[Exercise prompt]
From the entries that follow, pick out all lines holding "template".

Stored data
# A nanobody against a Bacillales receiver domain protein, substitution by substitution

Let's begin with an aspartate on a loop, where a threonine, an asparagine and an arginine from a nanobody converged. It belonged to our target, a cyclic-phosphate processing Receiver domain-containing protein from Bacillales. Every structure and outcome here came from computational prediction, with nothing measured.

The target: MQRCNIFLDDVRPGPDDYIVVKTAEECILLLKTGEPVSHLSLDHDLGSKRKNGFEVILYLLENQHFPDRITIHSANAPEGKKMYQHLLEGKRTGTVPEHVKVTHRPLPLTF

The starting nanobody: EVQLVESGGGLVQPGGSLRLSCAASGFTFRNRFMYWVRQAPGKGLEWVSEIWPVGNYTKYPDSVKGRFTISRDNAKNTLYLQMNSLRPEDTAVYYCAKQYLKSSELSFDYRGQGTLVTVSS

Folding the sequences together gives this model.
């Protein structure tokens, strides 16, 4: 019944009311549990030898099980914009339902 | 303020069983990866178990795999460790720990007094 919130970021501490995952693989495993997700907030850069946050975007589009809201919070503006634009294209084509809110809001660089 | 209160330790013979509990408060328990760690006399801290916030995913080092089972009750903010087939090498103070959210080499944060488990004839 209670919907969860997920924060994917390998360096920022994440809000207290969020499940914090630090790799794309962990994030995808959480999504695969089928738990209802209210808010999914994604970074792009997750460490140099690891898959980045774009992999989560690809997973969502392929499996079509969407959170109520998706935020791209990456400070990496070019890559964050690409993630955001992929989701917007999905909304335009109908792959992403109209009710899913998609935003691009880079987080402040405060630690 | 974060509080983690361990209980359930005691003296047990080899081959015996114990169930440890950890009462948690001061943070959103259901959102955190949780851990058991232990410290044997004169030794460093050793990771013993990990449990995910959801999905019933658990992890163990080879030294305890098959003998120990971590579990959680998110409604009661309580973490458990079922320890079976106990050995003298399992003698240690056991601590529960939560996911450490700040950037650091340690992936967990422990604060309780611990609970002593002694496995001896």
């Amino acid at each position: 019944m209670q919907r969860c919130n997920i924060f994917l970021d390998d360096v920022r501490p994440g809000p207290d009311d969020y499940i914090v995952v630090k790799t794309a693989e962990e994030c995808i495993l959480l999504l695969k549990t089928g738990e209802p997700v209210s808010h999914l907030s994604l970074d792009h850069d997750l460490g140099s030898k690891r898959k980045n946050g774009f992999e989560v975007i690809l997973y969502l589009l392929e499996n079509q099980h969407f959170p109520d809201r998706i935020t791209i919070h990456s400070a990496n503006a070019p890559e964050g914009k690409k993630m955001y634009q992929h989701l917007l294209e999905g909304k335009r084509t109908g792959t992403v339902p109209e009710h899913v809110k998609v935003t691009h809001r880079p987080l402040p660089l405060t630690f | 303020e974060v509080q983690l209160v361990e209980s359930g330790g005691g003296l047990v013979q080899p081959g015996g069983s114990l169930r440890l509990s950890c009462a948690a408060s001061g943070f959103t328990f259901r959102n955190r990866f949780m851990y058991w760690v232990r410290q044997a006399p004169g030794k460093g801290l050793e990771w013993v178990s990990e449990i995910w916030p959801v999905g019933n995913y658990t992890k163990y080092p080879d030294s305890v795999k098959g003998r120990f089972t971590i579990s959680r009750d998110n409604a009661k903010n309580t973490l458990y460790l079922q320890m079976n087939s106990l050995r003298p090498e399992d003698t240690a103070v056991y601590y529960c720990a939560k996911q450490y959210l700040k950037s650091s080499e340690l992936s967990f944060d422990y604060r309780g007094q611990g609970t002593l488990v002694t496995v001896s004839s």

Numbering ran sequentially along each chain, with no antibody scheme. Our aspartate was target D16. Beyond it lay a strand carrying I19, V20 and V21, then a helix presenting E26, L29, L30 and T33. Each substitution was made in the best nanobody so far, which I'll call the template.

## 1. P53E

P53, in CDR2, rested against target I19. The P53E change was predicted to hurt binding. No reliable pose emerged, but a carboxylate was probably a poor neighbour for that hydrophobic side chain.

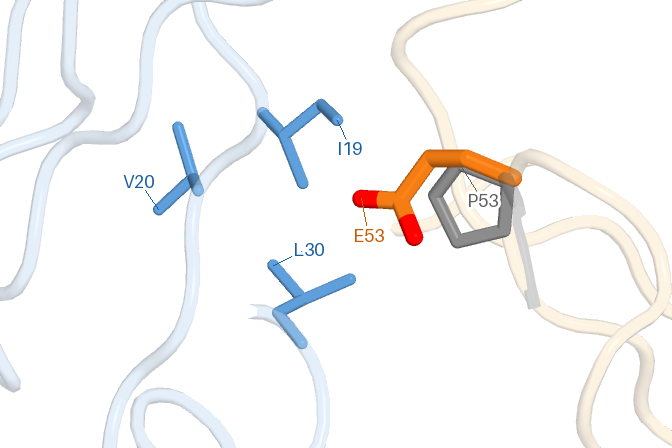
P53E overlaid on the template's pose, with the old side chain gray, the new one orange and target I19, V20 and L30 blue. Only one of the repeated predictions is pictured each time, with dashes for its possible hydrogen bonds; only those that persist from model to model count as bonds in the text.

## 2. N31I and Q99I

--

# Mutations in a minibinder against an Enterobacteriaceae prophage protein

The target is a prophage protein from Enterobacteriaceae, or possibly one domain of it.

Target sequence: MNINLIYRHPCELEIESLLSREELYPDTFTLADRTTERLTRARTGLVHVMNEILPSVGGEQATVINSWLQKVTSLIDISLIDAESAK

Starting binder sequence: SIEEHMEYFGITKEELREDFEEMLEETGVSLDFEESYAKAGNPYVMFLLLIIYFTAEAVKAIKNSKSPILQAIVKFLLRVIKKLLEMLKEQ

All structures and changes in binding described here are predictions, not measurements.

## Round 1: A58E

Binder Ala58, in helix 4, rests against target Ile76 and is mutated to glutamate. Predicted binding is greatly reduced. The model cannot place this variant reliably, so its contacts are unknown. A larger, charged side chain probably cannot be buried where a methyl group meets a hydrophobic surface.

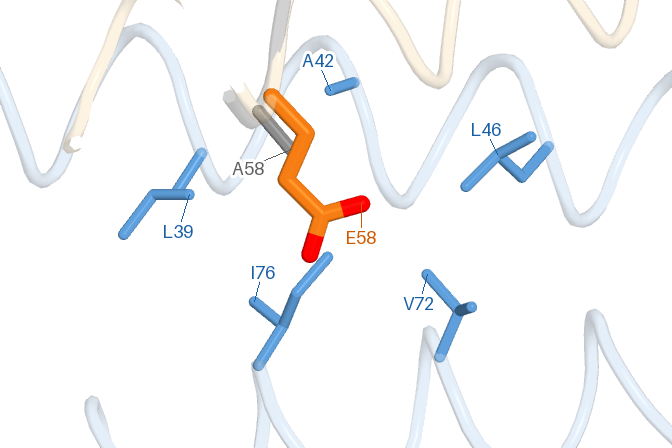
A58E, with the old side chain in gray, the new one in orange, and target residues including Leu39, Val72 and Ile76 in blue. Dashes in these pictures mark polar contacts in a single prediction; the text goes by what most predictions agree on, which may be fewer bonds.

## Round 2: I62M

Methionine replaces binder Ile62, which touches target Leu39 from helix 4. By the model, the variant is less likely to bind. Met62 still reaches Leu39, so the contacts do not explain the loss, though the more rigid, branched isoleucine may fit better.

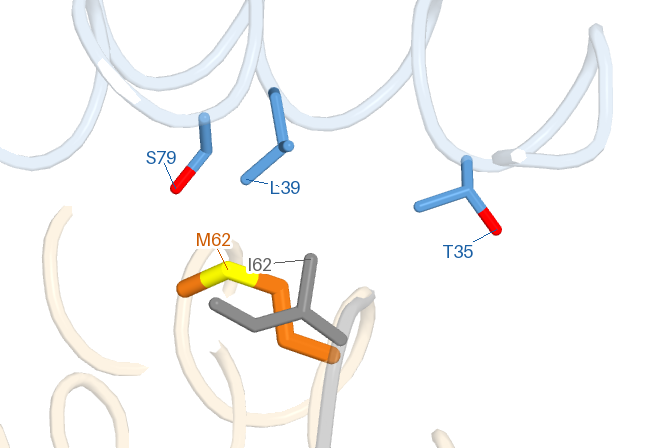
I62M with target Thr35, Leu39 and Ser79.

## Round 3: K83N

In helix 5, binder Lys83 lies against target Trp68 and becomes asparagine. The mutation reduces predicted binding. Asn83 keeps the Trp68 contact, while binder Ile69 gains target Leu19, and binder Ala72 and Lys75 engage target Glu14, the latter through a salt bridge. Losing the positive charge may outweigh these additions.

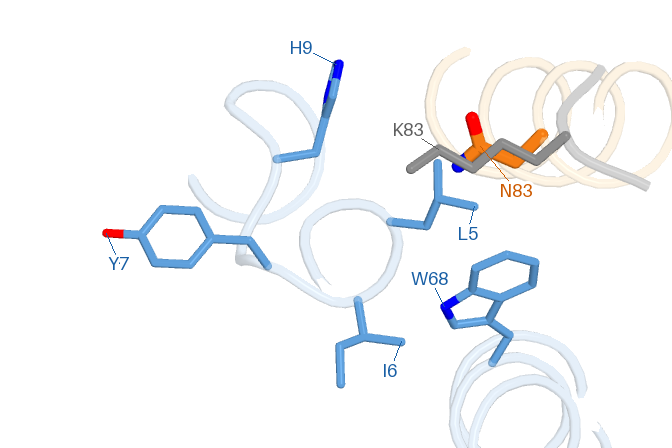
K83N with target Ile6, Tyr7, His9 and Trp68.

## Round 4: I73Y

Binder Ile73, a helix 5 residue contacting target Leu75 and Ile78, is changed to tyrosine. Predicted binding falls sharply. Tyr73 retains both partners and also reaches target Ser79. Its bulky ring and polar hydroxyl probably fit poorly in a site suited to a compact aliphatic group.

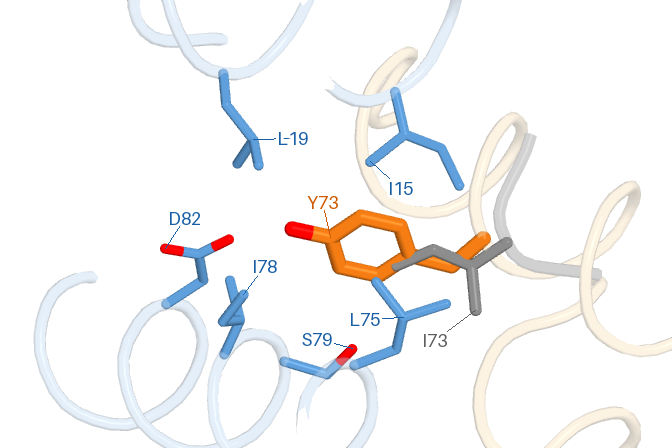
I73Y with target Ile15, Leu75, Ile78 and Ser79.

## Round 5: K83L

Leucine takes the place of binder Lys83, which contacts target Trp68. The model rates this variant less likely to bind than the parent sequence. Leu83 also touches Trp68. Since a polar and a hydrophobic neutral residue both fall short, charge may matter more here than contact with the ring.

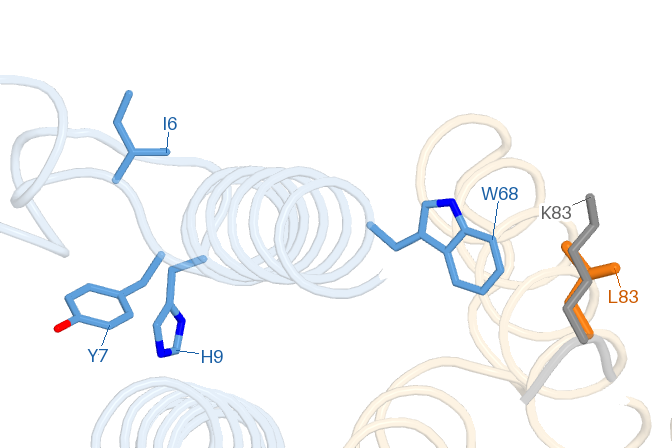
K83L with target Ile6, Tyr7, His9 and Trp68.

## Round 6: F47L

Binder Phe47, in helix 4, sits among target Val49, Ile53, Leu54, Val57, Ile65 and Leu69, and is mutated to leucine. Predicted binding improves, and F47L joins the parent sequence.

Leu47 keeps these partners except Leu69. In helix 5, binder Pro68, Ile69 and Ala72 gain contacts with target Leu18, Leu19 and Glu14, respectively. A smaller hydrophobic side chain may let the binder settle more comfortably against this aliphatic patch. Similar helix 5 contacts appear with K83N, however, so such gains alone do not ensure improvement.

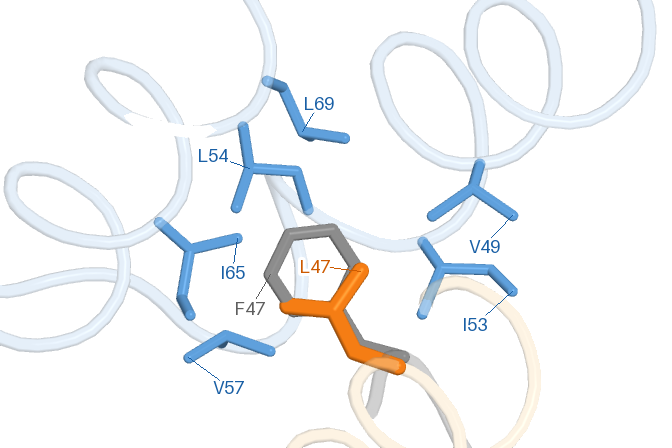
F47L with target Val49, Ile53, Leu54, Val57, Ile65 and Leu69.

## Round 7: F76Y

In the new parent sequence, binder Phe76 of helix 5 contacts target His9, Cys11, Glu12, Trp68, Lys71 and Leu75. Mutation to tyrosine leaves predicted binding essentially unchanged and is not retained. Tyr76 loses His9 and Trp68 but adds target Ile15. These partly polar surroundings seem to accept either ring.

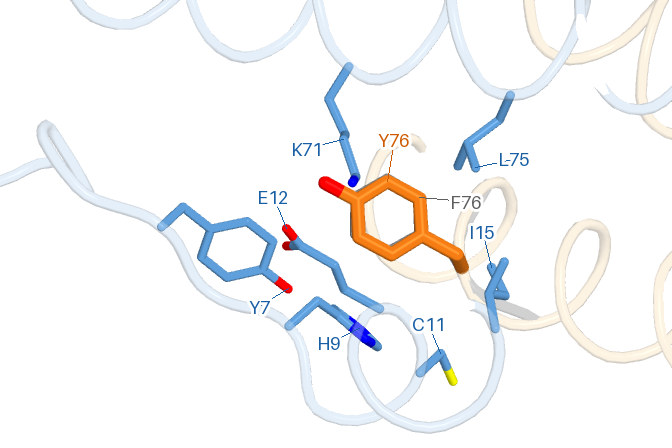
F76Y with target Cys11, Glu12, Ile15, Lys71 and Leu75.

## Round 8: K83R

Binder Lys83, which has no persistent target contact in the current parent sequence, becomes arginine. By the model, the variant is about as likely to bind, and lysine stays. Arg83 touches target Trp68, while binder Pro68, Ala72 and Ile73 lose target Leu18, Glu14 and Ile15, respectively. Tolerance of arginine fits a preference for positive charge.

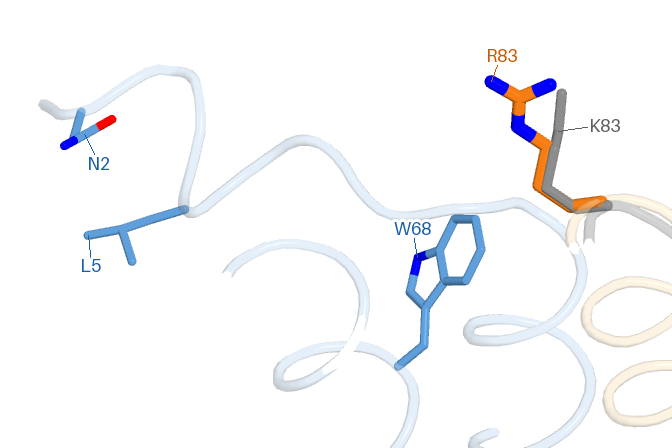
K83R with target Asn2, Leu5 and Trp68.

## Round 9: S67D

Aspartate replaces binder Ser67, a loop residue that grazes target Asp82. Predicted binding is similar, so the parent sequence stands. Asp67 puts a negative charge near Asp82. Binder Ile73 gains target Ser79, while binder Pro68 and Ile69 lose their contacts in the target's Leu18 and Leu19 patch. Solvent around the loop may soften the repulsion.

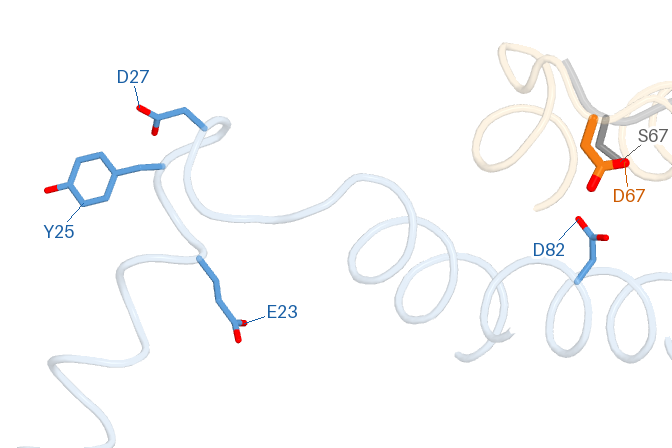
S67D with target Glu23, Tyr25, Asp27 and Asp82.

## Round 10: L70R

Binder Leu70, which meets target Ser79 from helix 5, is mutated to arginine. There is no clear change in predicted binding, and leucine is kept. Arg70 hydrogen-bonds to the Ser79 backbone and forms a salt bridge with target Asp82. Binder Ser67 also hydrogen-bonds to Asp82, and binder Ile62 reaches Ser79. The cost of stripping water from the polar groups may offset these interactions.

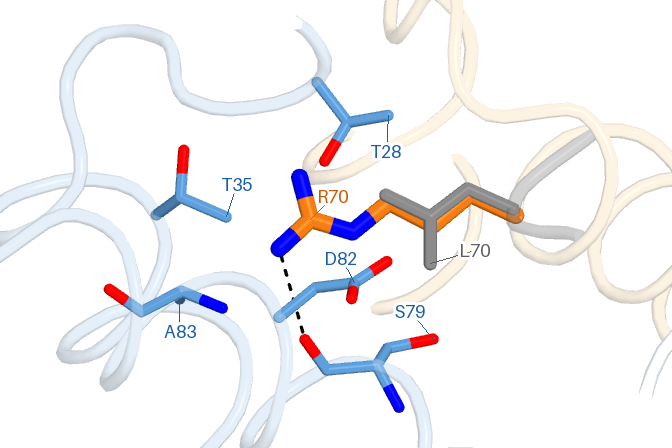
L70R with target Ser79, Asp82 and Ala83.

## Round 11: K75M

[Answer space]
Numbering ran sequentially along each chain, with no antibody scheme. Our aspartate was target D16. Beyond it lay a strand carrying I19, V20 and V21, then a helix presenting E26, L29, L30 and T33. Each substitution was made in the best nanobody so far, which I'll call the template.
P53E overlaid on the template's pose, with the old side chain gray, the new one orange and target I19, V20 and L30 blue. Only one of the repeated predictions is pictured each time, with dashes for its possible hydrogen bonds; only those that persist from model to model count as bonds in the text.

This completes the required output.